■ Problem to work on ■
Among the records below, find the line with "Structural biologist: About equally in" and the line with "R27Y is shown". Set down both and every line between, exactly and with no pictures, but nothing else.

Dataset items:
——————————

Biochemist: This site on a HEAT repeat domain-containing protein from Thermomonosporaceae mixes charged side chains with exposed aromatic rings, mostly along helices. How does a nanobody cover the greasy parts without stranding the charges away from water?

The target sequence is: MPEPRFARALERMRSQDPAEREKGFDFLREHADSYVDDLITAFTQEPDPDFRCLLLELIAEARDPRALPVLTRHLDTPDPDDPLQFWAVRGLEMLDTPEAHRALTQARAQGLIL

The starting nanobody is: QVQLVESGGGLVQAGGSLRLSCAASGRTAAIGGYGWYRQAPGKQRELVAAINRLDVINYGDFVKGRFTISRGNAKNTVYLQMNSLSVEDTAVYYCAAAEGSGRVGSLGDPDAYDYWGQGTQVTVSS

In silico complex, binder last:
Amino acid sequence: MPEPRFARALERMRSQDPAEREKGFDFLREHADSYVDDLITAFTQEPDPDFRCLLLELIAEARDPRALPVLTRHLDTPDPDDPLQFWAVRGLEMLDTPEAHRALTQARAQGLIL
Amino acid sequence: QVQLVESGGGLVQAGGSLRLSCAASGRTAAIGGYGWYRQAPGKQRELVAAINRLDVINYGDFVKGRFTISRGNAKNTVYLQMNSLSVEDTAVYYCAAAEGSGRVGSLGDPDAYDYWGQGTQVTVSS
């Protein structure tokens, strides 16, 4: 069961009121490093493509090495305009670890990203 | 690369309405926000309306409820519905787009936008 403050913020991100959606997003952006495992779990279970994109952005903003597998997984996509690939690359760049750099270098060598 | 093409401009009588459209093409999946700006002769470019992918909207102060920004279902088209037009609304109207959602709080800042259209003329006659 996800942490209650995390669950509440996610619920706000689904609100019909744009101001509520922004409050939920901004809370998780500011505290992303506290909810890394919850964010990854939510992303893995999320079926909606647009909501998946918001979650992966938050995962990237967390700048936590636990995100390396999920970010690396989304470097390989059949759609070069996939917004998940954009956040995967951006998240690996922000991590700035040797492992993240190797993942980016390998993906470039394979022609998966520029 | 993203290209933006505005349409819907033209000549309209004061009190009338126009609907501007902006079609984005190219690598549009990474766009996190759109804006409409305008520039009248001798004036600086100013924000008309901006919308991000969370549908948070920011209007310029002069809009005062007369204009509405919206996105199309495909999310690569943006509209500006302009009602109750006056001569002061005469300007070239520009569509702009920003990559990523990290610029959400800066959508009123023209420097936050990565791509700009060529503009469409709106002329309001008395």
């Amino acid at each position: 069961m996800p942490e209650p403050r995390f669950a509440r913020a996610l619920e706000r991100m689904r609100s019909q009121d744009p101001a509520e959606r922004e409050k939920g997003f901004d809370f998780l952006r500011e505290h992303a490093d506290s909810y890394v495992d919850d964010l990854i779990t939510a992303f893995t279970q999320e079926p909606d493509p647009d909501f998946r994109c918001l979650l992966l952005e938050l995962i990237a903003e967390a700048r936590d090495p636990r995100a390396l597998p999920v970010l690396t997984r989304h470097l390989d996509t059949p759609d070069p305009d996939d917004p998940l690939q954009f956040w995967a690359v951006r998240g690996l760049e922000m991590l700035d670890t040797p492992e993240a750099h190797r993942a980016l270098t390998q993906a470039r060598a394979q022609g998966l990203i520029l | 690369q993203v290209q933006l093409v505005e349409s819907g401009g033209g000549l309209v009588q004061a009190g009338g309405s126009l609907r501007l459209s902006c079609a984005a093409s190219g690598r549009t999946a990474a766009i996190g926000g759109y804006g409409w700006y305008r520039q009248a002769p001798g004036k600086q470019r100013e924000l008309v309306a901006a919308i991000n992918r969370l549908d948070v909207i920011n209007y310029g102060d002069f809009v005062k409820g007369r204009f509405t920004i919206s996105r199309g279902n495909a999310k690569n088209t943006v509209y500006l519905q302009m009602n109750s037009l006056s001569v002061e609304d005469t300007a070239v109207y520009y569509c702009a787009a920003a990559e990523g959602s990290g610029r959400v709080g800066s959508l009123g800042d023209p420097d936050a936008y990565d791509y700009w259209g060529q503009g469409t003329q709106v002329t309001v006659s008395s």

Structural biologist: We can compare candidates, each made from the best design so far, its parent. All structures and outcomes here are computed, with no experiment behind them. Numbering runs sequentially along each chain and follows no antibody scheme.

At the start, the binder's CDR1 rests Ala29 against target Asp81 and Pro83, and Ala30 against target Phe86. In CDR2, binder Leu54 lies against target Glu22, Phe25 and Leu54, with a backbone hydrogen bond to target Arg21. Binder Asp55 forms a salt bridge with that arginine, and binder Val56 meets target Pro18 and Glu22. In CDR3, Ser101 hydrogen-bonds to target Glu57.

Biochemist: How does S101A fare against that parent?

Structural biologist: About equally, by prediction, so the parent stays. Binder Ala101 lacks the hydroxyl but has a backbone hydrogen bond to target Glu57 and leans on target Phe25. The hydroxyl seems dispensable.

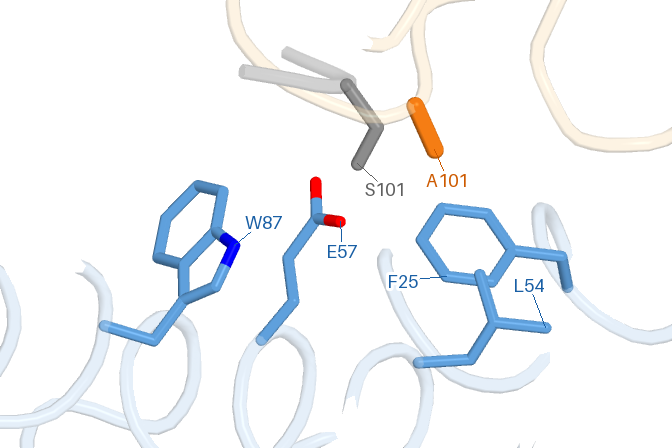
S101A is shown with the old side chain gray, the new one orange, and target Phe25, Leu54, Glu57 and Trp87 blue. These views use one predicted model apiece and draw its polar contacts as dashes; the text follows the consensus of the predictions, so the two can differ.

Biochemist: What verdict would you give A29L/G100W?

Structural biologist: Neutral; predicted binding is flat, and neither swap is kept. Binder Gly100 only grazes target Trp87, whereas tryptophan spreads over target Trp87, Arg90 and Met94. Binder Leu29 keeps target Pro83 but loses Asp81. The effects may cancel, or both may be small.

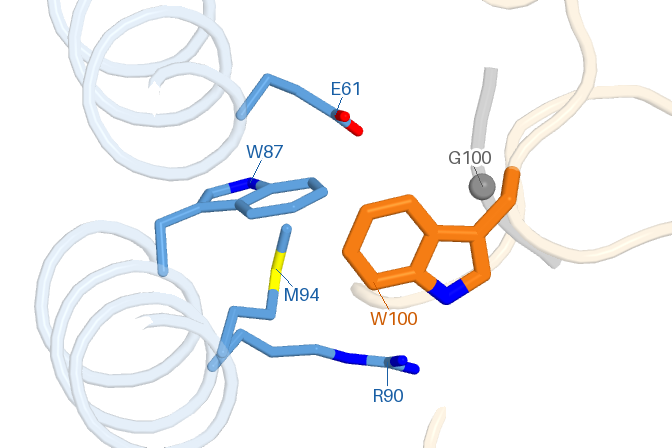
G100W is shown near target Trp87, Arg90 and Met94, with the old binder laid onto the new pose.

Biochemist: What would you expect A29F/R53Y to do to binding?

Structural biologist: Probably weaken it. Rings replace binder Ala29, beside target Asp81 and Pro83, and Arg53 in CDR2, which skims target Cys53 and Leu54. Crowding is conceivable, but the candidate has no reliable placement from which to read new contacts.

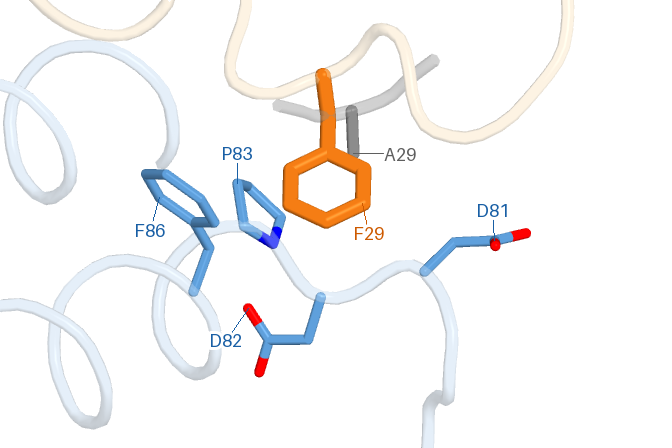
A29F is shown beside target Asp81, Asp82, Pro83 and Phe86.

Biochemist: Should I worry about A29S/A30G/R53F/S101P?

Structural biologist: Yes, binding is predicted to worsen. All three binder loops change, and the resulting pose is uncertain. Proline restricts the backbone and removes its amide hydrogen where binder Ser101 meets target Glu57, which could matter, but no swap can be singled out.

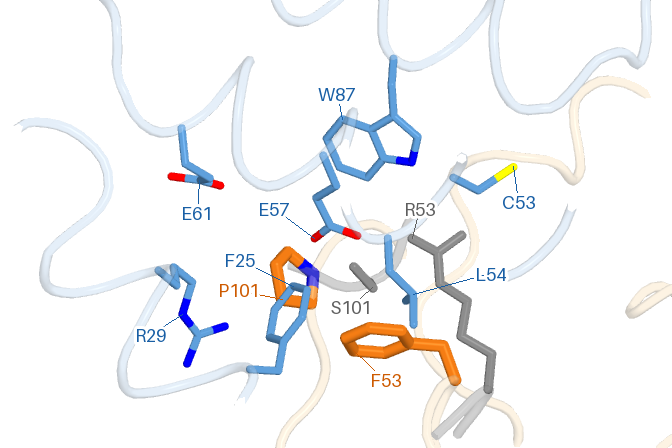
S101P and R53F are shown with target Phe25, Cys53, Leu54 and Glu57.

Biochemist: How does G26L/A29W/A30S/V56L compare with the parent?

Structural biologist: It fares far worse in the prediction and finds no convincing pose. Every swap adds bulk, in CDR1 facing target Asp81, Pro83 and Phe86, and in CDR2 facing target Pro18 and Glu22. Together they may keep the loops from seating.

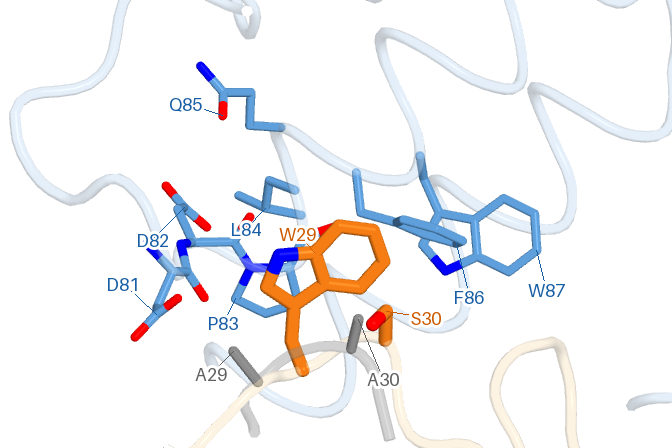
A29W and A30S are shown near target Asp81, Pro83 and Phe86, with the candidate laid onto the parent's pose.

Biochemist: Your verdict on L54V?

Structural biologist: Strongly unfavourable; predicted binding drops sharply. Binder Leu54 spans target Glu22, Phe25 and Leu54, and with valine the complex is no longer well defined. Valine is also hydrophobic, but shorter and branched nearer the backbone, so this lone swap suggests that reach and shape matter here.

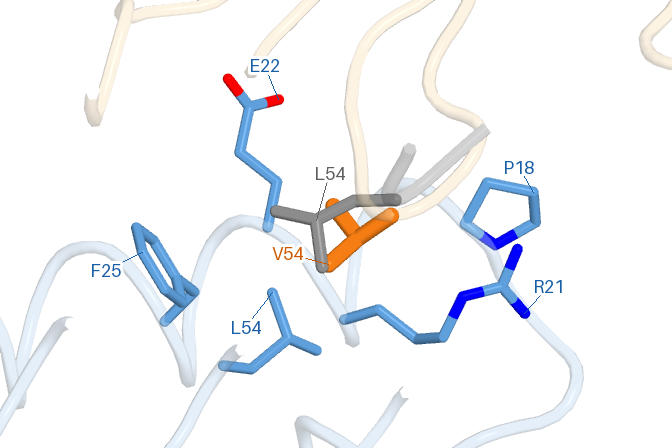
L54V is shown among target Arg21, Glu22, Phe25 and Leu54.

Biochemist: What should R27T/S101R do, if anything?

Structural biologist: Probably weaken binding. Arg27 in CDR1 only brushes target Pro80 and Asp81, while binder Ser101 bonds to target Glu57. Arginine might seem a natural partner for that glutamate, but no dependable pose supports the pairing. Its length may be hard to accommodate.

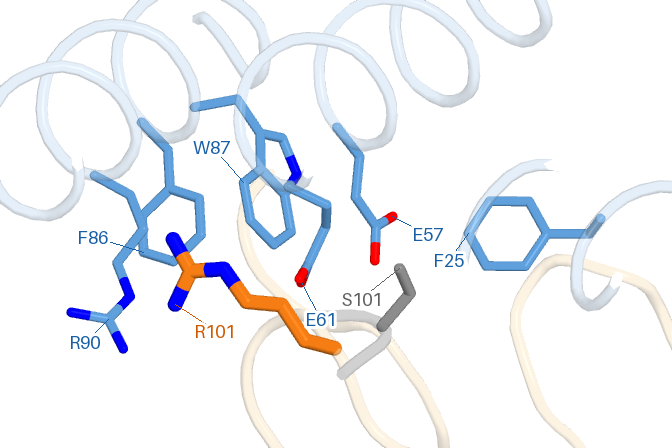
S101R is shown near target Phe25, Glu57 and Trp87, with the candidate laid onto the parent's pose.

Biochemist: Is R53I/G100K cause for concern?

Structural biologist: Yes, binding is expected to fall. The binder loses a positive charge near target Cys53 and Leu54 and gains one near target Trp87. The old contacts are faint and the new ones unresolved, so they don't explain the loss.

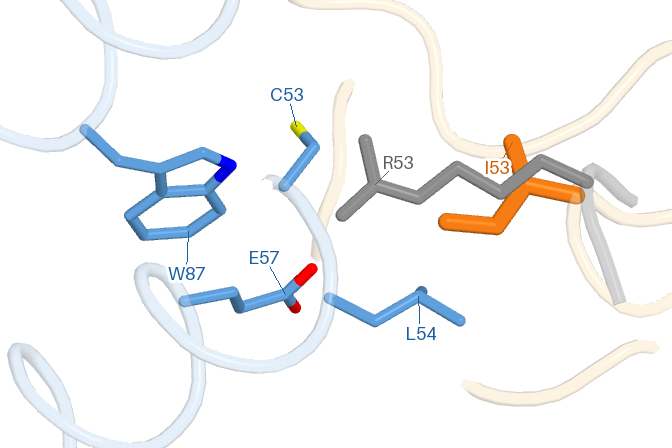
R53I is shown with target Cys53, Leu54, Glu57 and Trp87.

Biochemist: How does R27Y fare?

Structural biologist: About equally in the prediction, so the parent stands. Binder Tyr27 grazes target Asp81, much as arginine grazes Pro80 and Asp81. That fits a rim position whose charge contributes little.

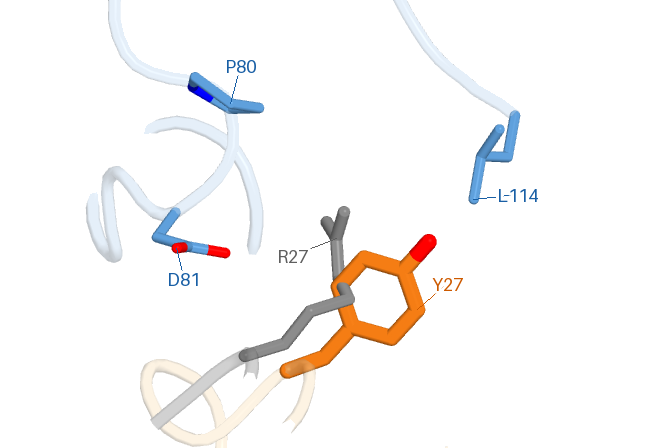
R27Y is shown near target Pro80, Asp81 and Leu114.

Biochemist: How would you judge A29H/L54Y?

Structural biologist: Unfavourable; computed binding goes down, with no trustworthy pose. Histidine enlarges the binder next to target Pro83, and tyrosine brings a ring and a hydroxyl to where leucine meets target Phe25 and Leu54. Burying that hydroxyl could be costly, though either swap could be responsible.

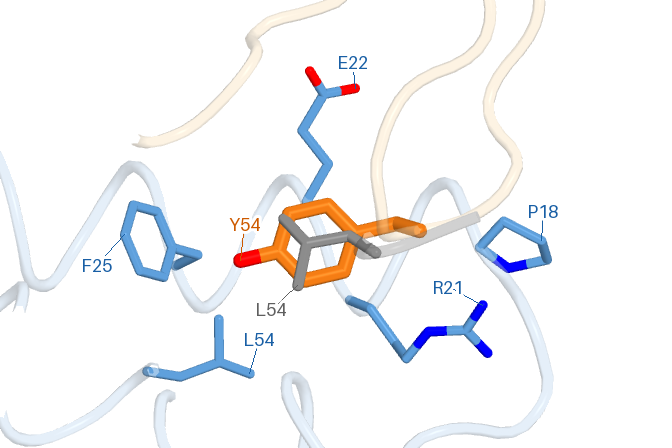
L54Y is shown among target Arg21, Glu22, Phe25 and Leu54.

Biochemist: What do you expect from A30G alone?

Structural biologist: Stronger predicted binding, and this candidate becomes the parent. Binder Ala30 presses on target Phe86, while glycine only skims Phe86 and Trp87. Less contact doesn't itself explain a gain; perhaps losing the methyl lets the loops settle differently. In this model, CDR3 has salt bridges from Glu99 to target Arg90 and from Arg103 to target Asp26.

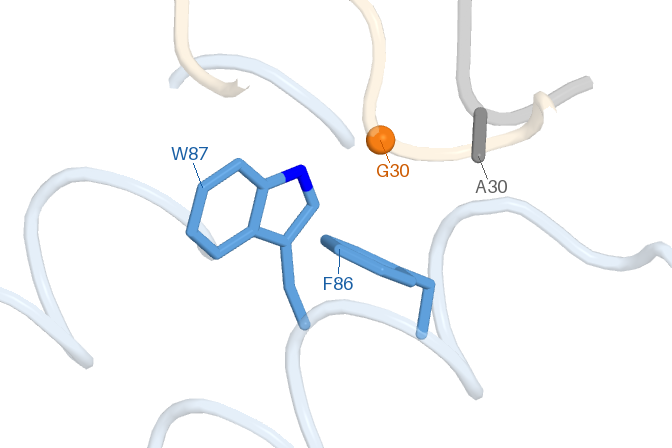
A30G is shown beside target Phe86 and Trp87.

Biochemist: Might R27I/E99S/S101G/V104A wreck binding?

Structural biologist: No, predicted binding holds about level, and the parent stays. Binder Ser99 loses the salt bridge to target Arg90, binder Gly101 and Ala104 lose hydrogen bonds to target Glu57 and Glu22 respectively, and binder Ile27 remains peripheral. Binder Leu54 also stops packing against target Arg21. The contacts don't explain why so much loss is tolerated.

——————————

■ Answer to the problem ■
Structural biologist: About equally in the prediction, so the parent stands. Binder Tyr27 grazes target Asp81, much as arginine grazes Pro80 and Asp81. That fits a rim position whose charge contributes little.

R27Y is shown near target Pro80, Asp81 and Leu114.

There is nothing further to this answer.